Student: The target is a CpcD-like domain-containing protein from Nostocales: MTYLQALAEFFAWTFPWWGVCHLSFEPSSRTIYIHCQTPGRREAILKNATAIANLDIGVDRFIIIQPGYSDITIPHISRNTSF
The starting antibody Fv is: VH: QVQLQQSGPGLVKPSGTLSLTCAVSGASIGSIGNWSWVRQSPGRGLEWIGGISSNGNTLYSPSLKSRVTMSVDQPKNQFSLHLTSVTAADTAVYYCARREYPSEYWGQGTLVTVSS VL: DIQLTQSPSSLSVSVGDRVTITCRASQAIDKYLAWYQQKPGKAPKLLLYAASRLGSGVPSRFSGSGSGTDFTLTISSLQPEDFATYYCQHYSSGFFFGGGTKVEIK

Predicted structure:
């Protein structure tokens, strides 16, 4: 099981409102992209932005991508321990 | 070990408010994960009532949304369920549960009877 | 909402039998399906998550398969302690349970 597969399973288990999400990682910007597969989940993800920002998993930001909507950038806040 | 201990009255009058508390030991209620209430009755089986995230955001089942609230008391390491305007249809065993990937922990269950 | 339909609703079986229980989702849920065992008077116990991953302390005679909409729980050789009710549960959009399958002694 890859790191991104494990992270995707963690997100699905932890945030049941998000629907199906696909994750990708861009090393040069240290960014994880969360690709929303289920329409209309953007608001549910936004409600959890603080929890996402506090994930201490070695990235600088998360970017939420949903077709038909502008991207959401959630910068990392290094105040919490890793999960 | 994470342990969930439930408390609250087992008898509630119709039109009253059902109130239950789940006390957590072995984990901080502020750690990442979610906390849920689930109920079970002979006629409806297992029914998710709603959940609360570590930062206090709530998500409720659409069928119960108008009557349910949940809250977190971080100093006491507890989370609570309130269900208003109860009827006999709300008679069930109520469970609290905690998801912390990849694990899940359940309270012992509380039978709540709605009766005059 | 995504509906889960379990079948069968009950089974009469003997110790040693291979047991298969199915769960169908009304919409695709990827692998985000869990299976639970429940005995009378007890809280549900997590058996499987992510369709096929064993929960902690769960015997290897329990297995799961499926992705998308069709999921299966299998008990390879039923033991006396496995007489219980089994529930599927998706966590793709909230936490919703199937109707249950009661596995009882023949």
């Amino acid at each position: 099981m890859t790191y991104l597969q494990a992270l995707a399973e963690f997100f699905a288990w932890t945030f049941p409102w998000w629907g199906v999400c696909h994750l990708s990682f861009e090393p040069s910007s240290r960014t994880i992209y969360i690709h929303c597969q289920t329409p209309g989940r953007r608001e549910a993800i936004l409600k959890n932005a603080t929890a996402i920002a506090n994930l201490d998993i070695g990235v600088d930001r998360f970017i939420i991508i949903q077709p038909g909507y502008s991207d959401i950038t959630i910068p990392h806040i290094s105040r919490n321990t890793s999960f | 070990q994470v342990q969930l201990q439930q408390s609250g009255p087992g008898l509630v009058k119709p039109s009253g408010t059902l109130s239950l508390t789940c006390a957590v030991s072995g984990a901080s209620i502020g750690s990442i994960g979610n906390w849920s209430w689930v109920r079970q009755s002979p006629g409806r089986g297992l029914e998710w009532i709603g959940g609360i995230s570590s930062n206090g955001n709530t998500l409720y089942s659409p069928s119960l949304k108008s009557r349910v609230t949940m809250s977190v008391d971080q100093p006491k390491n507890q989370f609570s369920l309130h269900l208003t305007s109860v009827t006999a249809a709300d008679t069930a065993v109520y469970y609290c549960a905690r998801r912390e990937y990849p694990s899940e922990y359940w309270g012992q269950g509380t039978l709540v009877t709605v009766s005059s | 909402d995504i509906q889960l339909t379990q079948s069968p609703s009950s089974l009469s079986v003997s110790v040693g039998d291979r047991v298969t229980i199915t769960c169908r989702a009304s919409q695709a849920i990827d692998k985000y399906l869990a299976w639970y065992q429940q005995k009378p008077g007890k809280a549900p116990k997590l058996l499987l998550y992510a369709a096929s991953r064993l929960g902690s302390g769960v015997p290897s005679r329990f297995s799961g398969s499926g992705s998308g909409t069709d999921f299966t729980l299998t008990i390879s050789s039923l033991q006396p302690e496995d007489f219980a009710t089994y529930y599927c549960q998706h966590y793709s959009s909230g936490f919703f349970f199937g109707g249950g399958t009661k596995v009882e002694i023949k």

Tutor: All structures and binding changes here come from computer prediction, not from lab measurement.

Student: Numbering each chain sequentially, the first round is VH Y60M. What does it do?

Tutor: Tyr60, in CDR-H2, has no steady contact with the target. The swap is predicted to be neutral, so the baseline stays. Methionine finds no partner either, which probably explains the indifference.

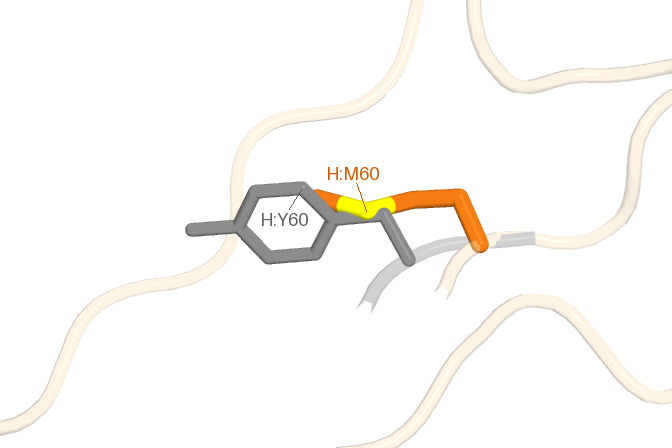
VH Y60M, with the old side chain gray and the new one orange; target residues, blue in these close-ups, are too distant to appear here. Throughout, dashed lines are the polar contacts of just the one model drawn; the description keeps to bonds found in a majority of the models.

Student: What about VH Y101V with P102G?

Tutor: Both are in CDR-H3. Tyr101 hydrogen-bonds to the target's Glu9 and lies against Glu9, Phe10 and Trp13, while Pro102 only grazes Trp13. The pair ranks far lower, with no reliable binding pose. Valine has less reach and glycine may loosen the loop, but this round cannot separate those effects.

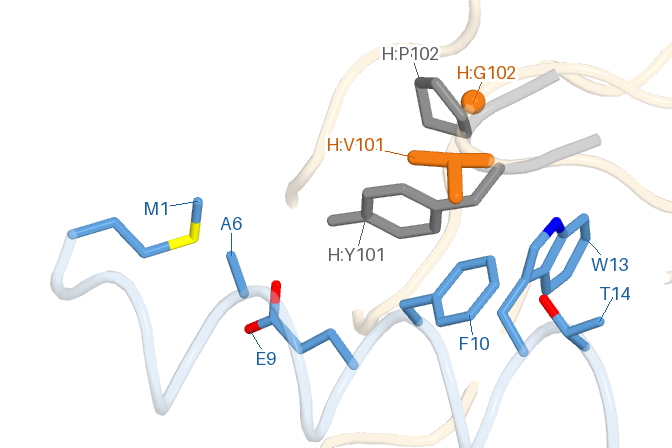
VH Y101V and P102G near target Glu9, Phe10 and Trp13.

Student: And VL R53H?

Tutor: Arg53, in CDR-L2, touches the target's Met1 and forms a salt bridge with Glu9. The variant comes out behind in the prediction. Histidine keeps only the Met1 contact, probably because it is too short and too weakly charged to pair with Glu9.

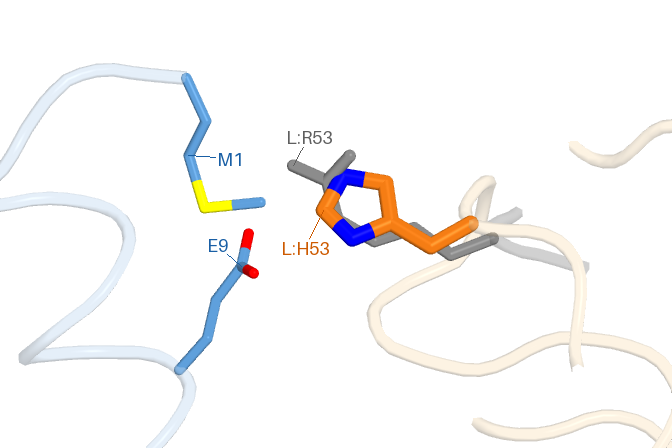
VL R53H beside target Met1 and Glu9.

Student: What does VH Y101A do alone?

————

The lines above from the line with "Student: Numbering each" through the line with "Student: What about VH Y101V with P102G?" are to be given again word for word, with no pictures among them.

REPLY »
Student: Numbering each chain sequentially, the first round is VH Y60M. What does it do?

Tutor: Tyr60, in CDR-H2, has no steady contact with the target. The swap is predicted to be neutral, so the baseline stays. Methionine finds no partner either, which probably explains the indifference.

VH Y60M, with the old side chain gray and the new one orange; target residues, blue in these close-ups, are too distant to appear here. Throughout, dashed lines are the polar contacts of just the one model drawn; the description keeps to bonds found in a majority of the models.

Student: What about VH Y101V with P102G?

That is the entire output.